杨思焕如遭雷击:"世景和孩子们...他们怎么了?"
"暂时安全。"宋世恕安慰道,"但事到如今,你必须做出选择。你是选择隐姓埋名,保全自身,还是铤而走险,继续回你的朝堂。"
"皇帝想用我控制刘仲和陆家。"杨思焕苦笑,"我不过是一枚棋子。"
"不仅如此,"宋世恕压低声音,"皇帝给你的不是毒药,而是摄魂散。这种药能控制人的心智,每月十五发作,最终会让人变成行尸走肉。"
杨思焕想起自己每逢十五的异常行为,不禁毛骨悚然:"可有解药?"
"有,但配方在皇帝手中。"宋世恕站起身,"刘仲已经派人去找了。在此之前,忽尔玥给你的药能暂时压制毒性。"

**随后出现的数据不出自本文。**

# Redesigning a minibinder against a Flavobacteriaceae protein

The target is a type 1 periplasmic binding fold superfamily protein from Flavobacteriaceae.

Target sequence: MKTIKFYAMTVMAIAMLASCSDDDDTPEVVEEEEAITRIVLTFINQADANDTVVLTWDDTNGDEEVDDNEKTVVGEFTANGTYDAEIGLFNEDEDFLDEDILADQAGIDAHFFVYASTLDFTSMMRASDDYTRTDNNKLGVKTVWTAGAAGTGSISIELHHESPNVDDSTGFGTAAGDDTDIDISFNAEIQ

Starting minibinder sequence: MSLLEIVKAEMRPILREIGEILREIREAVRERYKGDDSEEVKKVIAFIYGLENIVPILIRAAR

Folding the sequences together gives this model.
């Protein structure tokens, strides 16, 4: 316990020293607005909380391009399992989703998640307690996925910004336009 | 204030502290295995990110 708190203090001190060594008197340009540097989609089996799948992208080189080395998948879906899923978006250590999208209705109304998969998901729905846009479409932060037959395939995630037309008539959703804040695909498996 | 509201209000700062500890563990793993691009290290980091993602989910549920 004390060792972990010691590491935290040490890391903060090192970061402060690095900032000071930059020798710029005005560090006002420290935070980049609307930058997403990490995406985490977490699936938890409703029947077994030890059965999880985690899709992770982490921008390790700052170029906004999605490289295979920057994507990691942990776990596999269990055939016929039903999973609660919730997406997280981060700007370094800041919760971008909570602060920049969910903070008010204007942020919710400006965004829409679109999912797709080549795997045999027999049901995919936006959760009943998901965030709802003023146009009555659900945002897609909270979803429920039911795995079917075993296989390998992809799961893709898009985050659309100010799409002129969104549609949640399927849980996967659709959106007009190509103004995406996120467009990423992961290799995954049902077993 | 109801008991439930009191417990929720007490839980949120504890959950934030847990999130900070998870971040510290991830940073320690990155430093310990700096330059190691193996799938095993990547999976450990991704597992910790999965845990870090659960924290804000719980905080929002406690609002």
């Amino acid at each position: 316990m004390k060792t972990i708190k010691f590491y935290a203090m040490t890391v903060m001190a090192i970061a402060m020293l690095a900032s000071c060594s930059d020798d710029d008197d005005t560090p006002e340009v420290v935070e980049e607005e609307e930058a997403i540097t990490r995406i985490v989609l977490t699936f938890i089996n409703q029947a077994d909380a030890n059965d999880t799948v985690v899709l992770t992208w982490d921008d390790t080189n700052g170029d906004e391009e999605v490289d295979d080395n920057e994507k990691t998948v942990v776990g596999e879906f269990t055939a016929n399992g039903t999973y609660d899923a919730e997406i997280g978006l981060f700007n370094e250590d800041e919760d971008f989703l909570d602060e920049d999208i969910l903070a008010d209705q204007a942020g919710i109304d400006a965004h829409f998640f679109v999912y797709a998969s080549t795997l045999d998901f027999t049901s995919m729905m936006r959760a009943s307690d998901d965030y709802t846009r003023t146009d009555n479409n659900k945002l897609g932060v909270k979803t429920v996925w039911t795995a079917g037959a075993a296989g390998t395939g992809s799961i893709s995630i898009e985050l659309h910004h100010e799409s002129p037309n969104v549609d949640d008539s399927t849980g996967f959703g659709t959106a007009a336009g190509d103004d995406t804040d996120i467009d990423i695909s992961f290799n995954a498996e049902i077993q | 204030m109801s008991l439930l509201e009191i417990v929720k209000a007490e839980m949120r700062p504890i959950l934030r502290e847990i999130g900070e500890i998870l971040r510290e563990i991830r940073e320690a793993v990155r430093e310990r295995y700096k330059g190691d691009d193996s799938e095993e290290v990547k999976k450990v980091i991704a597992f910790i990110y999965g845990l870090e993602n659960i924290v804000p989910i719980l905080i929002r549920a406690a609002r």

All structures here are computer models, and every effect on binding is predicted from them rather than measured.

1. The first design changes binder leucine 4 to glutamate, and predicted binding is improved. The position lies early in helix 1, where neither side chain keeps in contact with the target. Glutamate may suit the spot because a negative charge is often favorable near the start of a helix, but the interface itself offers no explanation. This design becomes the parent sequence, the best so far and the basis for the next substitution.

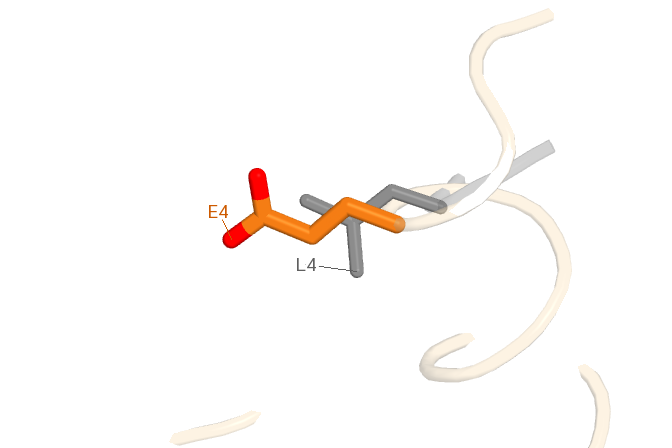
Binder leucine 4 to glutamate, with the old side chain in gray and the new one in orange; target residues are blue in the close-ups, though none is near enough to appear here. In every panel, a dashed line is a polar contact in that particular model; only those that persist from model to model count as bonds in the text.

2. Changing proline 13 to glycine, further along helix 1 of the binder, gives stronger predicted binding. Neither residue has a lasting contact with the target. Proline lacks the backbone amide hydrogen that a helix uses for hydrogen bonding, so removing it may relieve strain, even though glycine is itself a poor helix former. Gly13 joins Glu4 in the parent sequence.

窗外传来脚步声,周威端着药碗走了进来:"你醒了!快把药喝了。"
杨思焕接过药碗,却无心饮用。她的世界仿佛在一夜之间天翻地覆。身份、家族、政治斗争...所有这一切都压在她的肩头,逼得她喘不过气。
这一切,都太突然。
"宋大人,"她突然问道,"周世景...他知道我的身世吗?"
宋世恕与周威交换了一个眼神:"他知道的,比你想象的要多得多。"
…
三日后,杨思焕的伤势好转,决定启程回京。宋世恕派了心腹护送,一路上戒备森严。
"你真的决定去见皇帝?"马车上,周威忧心忡忡地问。
杨思焕望着窗外远处飞驰而过的山峦:"我必须去。不仅为了解药,也为了世景和孩子们。"
"但皇帝很可能..."
"我知道。"杨思焕打断她,"这一去,可能万劫不复,但我别无选择。"
周威沉默片刻,突然压低声音:"有件事我一直想告诉你。那日在北凉大狱,你昏迷时说了很多话...关于周世景的。"
杨思焕心头一紧:"我说了什么?"
"你说...他是'影子军'的首领,是皇帝最信任的暗卫。"周威观察着杨思焕的反应,"这是真的吗?"